The Union requests that the Grievant be made whole for the following five days that he was prevented from returning to work after his release from his physician: March 17, 18, 19, 20 & 22, 2004. However, March 20th was a Saturday and there is no indication that the Grievant was regularly scheduled to work on Saturdays during the time in question. In addition, the grievance requests that the Grievant be made whole for refusing payment to him "for the days of March 16, 17, 18, 19 and 22." (Joint Exhibit No. 2). There is no request for a make whole remedy for March 20. Based on the foregoing, the Arbitrator rejects the Union's request for make whole pay for March 20, 2004.
The District argues that if a contract violation is found the Grievant's only remedy is for March 18, 19 and 22. However, as noted above, the Grievant was entitled to be restored to his position or an equivalent position on March 17, 2004. Therefore, the Grievant is entitled to a make whole remedy for four days (March 17, 18, 19 and 22) that he was prevented from returning to work by the District after his release from his physician.
The District also requests that the make whole remedy be reduced by any compensation the Grievant may have received from any other employment over that time. The Arbitrator agrees that this is appropriate.

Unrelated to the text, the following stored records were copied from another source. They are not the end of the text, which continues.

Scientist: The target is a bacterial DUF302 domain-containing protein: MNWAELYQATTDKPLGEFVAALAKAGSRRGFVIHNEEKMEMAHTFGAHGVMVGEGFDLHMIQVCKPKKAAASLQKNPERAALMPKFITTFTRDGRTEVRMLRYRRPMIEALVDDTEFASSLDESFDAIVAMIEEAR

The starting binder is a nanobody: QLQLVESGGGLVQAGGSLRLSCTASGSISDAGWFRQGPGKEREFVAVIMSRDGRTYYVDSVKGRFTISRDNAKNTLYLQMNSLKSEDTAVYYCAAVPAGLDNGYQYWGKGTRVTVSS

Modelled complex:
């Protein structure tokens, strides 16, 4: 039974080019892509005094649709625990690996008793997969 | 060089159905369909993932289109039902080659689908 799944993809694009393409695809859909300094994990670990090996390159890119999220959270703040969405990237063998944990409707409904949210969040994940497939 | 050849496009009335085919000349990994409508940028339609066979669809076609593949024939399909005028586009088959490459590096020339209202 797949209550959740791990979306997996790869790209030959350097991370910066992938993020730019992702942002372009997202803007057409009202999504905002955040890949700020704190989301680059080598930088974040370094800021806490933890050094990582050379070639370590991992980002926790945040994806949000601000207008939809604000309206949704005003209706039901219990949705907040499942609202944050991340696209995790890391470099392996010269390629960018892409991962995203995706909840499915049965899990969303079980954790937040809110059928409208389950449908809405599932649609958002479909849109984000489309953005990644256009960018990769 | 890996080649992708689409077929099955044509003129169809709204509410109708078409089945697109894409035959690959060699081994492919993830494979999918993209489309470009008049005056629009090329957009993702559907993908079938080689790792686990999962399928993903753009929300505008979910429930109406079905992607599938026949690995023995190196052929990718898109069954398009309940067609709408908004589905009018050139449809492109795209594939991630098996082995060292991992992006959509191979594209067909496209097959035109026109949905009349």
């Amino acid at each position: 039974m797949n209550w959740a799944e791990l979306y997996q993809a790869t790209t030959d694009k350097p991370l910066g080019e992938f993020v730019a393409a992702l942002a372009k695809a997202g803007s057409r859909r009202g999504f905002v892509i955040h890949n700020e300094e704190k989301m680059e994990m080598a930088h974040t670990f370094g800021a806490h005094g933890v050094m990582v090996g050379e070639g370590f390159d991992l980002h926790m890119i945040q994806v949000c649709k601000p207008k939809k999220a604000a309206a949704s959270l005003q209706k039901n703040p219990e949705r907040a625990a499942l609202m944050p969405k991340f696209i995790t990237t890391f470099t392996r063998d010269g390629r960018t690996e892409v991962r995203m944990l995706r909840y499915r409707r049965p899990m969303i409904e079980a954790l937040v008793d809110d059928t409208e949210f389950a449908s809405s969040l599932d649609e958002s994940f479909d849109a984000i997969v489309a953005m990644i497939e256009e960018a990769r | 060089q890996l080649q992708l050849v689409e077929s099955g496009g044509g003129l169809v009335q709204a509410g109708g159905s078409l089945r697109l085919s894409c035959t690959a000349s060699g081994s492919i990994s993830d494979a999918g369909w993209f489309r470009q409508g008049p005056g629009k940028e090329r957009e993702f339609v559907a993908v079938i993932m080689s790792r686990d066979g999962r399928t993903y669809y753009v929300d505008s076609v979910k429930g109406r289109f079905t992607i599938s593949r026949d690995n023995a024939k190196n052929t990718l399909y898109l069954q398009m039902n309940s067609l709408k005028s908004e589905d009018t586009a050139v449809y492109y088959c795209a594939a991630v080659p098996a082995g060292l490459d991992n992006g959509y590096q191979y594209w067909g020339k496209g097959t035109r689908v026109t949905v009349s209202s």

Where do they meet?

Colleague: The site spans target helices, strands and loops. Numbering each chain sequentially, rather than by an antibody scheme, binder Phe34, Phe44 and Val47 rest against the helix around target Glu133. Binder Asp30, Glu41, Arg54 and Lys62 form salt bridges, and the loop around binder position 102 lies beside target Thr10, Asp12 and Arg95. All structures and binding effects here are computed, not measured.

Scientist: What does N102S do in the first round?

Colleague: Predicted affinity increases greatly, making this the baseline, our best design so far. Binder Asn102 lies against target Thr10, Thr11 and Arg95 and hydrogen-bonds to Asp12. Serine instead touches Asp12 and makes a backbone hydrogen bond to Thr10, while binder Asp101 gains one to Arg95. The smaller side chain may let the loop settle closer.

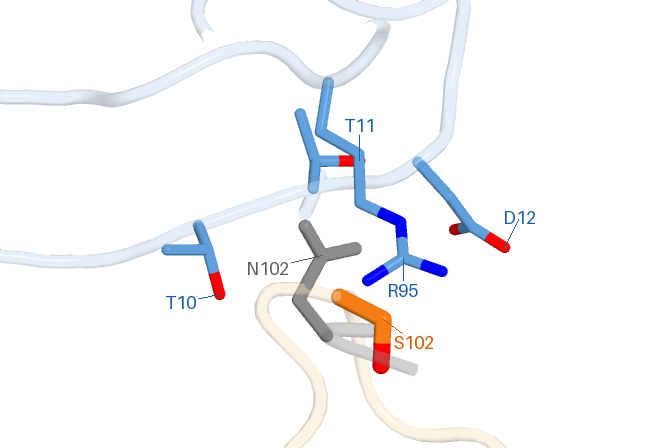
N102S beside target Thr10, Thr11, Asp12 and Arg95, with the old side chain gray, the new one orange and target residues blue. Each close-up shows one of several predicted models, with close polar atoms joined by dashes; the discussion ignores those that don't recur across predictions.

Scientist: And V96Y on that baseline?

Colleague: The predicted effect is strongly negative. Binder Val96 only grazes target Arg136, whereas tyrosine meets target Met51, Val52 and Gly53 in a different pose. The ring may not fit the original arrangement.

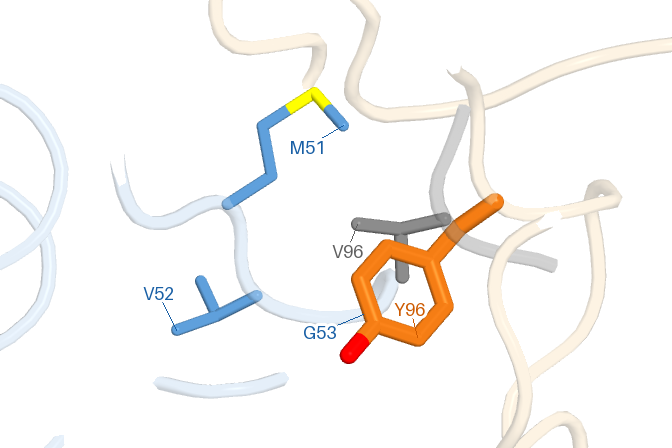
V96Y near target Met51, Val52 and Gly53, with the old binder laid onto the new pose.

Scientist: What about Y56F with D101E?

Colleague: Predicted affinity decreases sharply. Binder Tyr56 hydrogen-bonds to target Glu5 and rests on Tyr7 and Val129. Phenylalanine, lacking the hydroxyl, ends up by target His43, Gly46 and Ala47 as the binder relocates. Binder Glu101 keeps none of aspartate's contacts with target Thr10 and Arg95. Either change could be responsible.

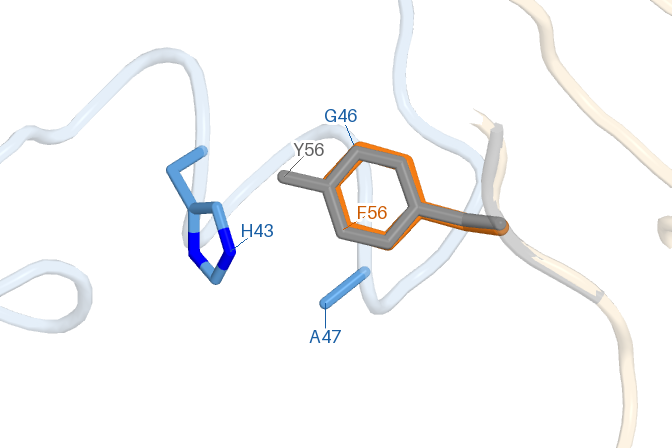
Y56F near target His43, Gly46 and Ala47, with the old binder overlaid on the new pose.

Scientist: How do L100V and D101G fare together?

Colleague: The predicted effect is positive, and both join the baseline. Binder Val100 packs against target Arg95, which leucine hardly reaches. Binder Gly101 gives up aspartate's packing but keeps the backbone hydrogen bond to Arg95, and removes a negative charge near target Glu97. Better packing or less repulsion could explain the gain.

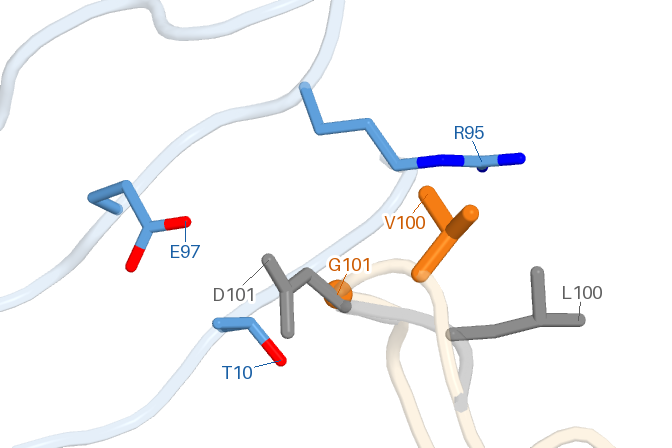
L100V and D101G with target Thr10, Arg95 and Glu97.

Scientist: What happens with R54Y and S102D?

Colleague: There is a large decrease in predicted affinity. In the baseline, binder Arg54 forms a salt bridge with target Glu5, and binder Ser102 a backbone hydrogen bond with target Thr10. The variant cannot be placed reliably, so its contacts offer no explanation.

Finally, the District submits that if the Grievant substituted paid leave for unpaid family and medical leave during the days in question, "the better remedy would be to restore the sick, personal and/or vacation days substituted by R. G. for the unpaid leave as R. G. has, under that circumstance, already received compensation for those days." The Arbitrator agrees that would be an equitable approach.

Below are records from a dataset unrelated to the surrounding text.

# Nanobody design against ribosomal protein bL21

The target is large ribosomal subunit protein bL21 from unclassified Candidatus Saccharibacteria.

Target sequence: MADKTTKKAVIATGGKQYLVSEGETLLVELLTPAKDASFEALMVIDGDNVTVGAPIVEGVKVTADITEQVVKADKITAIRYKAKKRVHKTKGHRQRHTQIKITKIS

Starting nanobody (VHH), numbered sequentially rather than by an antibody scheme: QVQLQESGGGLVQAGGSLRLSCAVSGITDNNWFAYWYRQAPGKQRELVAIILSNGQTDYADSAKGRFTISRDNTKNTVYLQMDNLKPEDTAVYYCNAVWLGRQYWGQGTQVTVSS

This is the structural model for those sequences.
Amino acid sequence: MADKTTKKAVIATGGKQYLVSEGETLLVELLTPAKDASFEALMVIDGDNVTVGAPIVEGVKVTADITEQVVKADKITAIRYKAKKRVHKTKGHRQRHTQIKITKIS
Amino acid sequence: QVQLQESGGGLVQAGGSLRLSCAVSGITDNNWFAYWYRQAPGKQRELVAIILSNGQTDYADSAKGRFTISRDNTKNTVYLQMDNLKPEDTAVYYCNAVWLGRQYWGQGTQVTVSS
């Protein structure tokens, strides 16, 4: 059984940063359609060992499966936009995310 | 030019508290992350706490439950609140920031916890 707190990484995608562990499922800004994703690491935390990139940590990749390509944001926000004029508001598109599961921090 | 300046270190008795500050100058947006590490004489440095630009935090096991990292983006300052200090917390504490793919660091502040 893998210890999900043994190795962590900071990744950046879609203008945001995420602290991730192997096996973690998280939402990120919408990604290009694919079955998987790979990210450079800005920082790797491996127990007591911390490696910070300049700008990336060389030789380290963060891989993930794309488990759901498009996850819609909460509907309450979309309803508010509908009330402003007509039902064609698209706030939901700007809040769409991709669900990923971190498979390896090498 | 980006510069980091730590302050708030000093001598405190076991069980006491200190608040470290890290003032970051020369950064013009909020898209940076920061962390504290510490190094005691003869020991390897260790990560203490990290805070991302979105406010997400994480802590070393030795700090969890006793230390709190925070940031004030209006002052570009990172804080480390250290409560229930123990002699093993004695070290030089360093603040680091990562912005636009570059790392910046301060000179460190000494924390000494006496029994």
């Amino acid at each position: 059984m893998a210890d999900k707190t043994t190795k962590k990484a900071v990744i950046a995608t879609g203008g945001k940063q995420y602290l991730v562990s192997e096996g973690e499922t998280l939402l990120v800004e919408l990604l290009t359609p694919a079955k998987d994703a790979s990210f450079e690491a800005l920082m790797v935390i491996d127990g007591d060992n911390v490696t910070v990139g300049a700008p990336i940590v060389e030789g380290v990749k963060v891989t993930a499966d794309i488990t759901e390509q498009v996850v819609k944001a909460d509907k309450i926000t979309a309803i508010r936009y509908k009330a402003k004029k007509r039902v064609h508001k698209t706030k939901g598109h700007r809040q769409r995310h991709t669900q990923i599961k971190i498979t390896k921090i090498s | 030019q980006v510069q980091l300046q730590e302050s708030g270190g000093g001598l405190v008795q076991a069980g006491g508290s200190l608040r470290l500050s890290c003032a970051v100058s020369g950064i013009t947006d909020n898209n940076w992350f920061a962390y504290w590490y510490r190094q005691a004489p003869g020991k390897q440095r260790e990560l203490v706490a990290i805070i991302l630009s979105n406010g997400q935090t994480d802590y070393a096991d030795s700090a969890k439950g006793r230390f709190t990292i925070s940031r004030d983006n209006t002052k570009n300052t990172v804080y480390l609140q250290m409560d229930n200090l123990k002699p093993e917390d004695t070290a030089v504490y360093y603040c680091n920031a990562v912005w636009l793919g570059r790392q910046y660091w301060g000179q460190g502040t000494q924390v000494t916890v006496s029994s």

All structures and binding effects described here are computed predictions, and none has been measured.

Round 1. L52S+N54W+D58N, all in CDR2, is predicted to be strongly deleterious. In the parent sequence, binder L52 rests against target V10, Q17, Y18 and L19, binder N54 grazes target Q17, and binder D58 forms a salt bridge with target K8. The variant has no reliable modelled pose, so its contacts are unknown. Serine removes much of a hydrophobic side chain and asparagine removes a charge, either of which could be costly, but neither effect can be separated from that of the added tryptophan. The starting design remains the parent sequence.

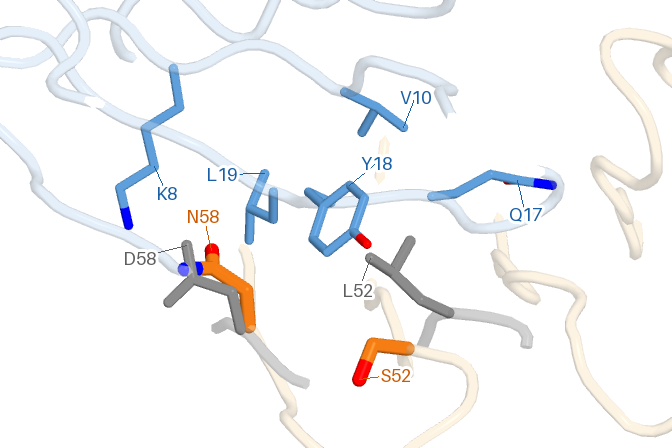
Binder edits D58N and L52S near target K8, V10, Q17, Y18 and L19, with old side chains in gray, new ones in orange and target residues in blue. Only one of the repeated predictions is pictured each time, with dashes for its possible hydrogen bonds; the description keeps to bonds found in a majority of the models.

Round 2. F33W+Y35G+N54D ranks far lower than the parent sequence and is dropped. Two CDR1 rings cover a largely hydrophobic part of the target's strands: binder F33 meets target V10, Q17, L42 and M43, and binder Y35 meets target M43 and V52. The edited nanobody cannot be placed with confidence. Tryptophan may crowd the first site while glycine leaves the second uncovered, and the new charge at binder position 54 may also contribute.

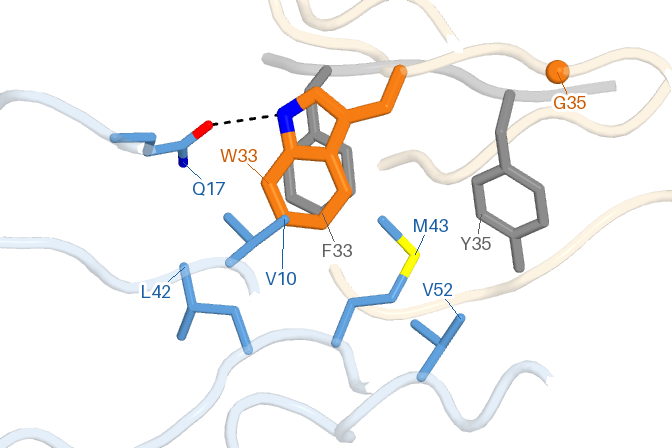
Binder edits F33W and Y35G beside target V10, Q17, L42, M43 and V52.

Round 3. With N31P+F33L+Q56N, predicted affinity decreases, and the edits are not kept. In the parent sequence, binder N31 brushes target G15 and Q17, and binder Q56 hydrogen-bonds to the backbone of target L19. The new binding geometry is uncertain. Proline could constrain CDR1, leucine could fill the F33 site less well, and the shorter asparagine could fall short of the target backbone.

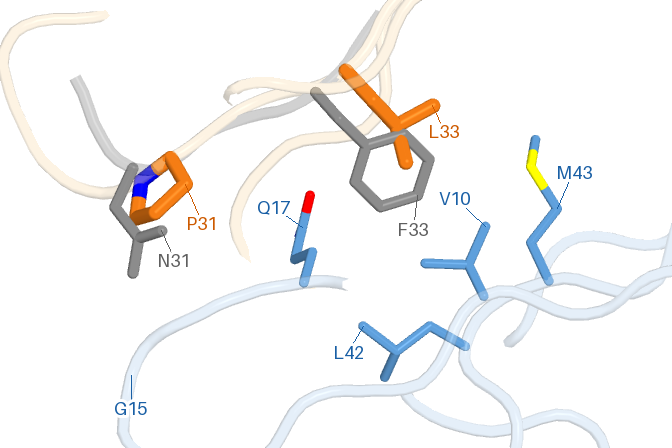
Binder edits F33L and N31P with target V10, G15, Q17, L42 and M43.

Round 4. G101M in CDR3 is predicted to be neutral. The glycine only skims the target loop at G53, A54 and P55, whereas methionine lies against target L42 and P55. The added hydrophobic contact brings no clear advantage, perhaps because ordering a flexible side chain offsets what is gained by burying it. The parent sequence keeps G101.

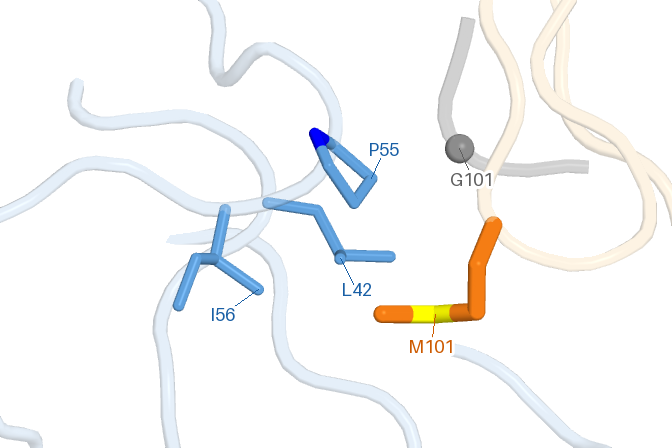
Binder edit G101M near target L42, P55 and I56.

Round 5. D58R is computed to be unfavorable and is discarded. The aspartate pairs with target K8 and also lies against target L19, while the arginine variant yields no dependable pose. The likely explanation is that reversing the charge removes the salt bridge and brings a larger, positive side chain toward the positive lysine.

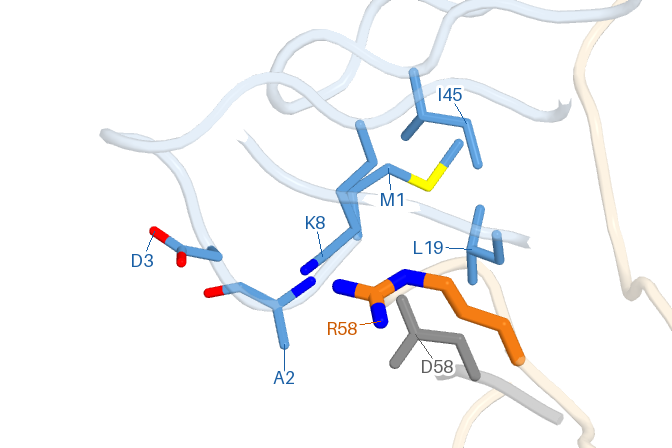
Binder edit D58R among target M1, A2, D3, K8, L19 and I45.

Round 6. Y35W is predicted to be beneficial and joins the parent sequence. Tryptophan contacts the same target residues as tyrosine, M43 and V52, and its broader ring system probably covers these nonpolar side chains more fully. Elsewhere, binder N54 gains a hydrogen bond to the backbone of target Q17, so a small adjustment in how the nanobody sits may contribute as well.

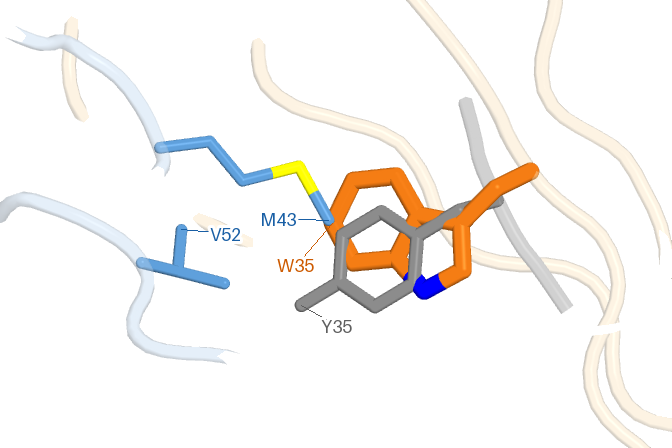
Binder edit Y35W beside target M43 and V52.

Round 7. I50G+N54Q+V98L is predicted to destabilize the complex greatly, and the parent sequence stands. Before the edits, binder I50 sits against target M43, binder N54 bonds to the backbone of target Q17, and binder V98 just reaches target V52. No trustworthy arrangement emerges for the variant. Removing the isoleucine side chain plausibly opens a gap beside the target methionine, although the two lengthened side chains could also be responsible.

In light of all of the foregoing, it is my
The instant grievance is sustained. The District is ordered to make the Grievant whole for all wages and benefits lost while he was prevented from returning to work on March 17, 18, 19 and 22, 2004 by the District in violation of Article 23 of the collective bargaining agreement. If the Grievant received unpaid family and medical leave during those four days, the appropriate remedy would be to pay him the lost wages and benefits, less any compensation he may have received from any other employment over that time. If the Grievant substituted paid leave for unpaid family and medical leave during those four days, the District should restore the sick, personal and/or vacation days substituted by the Grievant for the unpaid leave. The Arbitrator will retain jurisdiction for at least sixty (60) days to resolve any issues over remedy that may arise.
Dated at Madison, Wisconsin, this 6th day of June, 2005.
Dennis P. McGilligan, Arbitrator
1. Following the lead of the parties, this Award will refer to the employee by his initials or "Grievant" rather than to his name to insure his privacy due to the medical nature of the grievance.